Before this book comes out, however, I wanted to ask: Are there any recipes you really want to see from The Fateful Trilogy included? I think I've covered all of the important ones, as well as many you may not have thought of. I just wanted to double check with you, my wonderful readers...
Enjoy this sample recipe from the book:
Tender Cream Scones
2 cups all-purpose flour
3 teaspoons baking powder
1 teaspoon salt
2 tablespoons honey
Heavy whipping cream to moisten and bind
Mix dry ingredients with a fork, and set aside. Blend honey into 1/2 cup of the cream until it dissolves. Add cream and honey mixture to the dry ingredients, mixing with a fork or metal spoon. Slowly pour in more cream to the dry crumbs until you have a nice dough consistency. It should be on the sticky side, but it will also be slightly stiff. Just make certain it is not dry or so wet it’s gooey. You should be able to touch it with lightly floured fingers without it sticking to your hand. Scrape edges of the bowl to incorporate all of the flour, but also be careful not to over mix. Dump dough out onto a parchment-lined cookie sheet or a baking stone. With lightly floured fingers, press dough out into a circle that is about an inch to an inch and a half thick. Dip a pizza cutter into flour and cut the dough into wedges, very much like slicing a pizza. To aid in browning the top, brush with heavy whipping cream. Bake in 450 degree oven until fluffy and lightly golden brown. If you’re not sure if they’re done, carefully lift the corner of one scone to make certain they’re not doughy inside. Baking time is about 8-12 minutes. These are best fresh out of the oven. Serve with clotted cream or Devonshire cream and lemon curd, or butter and your favorite fruit preserves. (There is a recipe for homemade lemon curd at the end of this chapter.)

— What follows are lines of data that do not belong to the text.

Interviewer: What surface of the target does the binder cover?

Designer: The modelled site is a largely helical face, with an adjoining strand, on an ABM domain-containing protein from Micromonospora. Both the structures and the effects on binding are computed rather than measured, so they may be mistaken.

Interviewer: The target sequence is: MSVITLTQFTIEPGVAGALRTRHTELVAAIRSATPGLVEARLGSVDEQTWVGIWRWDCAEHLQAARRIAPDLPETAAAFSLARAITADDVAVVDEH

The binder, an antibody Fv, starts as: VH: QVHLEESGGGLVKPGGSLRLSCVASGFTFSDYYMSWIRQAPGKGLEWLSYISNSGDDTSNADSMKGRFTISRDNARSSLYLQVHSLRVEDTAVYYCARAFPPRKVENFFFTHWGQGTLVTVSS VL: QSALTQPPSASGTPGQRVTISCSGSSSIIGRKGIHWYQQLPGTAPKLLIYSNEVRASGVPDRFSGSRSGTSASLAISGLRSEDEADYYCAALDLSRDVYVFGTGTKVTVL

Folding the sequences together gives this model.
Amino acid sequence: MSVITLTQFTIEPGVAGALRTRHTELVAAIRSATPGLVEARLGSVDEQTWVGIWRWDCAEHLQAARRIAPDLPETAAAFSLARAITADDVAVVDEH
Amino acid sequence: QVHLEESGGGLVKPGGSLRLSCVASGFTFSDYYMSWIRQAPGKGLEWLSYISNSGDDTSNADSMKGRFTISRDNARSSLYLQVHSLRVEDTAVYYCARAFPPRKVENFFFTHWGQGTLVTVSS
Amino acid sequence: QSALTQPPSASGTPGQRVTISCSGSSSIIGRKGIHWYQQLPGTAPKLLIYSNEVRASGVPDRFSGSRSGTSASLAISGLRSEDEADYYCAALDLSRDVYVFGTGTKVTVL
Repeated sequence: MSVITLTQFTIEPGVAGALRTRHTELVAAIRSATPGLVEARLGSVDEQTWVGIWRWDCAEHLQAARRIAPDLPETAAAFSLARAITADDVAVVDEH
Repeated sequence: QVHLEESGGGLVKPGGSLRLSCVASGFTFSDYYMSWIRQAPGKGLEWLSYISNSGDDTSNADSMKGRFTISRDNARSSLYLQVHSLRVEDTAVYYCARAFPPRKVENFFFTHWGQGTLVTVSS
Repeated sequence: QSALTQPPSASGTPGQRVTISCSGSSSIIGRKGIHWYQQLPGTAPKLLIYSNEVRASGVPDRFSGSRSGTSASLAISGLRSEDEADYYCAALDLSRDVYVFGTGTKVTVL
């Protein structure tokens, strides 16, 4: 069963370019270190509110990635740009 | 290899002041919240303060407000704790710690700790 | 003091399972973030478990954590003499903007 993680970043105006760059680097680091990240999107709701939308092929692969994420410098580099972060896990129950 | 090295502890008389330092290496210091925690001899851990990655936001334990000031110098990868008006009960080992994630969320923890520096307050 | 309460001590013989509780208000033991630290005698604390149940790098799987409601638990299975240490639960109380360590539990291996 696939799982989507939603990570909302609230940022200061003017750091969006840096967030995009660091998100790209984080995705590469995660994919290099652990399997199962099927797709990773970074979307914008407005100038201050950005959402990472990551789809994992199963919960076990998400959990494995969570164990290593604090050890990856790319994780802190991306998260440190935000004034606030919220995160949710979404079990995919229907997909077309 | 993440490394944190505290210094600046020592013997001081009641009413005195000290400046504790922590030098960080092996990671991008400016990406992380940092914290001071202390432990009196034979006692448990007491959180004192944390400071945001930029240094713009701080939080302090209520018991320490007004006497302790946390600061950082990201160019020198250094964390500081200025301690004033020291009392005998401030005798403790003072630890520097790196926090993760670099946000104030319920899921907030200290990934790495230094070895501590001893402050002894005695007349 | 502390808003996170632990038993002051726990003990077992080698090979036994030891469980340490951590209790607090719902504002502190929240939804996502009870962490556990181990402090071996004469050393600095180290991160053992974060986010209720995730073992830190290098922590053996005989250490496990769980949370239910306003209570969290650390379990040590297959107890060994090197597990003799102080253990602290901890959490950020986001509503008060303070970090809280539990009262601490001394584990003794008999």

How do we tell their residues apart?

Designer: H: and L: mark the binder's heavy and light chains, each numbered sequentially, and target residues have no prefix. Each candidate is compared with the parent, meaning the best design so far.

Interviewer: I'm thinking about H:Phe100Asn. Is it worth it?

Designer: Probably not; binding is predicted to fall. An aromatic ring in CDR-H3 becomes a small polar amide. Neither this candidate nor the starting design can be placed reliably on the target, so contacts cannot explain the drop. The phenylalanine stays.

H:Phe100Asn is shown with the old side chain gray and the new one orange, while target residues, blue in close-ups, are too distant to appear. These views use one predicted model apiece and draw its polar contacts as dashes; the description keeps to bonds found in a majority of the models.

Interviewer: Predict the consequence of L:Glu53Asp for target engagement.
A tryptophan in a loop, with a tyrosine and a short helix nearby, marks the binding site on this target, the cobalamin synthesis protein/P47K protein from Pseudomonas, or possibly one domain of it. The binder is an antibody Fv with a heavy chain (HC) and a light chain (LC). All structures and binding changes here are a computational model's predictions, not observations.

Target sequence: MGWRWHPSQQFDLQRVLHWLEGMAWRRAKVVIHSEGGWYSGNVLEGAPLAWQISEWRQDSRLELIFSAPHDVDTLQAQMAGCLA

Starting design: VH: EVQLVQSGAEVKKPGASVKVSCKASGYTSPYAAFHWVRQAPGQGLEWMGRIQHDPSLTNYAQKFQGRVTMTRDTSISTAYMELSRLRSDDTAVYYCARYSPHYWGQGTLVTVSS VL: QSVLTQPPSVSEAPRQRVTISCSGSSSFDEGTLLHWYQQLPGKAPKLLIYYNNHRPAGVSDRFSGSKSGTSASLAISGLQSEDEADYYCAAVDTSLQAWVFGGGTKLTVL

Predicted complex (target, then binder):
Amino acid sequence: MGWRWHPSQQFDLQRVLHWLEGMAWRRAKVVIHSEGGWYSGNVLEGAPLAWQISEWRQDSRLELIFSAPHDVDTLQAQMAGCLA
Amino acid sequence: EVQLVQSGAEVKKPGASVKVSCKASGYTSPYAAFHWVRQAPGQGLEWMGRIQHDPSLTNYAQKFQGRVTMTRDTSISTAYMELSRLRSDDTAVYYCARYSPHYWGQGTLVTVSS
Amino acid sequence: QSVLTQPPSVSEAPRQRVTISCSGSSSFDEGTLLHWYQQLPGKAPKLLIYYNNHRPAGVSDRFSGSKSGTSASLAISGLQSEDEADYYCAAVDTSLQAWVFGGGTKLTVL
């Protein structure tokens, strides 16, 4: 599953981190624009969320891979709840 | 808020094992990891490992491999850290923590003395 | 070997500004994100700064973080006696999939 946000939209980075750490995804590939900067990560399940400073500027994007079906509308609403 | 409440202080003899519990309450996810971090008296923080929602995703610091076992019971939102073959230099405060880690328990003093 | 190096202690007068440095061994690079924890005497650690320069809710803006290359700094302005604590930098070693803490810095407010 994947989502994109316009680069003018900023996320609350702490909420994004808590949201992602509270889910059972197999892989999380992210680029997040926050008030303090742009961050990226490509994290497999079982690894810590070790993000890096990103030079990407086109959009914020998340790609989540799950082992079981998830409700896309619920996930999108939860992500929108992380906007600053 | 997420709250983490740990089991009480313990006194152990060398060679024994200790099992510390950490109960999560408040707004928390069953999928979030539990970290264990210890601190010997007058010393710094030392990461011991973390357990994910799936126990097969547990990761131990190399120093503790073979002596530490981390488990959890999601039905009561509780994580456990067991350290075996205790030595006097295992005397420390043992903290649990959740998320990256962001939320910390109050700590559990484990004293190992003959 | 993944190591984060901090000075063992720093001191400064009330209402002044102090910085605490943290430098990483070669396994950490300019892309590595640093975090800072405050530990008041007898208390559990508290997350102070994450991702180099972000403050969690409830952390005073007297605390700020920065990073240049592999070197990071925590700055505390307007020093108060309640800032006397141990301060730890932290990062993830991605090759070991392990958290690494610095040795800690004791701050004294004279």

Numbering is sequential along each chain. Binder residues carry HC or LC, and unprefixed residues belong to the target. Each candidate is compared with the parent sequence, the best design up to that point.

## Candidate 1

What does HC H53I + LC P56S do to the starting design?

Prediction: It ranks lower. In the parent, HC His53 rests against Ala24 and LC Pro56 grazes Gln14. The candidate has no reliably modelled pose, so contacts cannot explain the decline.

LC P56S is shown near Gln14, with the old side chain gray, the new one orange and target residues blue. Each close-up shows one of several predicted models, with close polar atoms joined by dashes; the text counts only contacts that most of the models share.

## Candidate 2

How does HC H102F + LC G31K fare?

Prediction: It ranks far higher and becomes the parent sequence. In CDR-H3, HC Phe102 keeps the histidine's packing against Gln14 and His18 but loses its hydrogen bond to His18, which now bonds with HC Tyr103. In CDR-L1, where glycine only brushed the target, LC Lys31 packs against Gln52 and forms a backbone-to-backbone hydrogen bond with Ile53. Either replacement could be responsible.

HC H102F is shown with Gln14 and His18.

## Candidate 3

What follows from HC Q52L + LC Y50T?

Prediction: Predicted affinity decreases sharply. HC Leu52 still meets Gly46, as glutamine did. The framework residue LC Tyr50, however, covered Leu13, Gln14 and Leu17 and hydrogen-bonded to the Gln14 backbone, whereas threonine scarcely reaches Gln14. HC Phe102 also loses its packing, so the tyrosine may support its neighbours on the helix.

Note: These aren’t a very sweet scone, but the flavor balances well with sweet preserves on top. If you prefer a sweeter scone, then simply add more honey. You could add half and half for a lower in fat version. However, the secret to the nice flavor and the tender texture of these scones is the heavy cream. Add dried fruit to the dry ingredients, such as dried cranberries, currants, apricots, or blueberries for variety.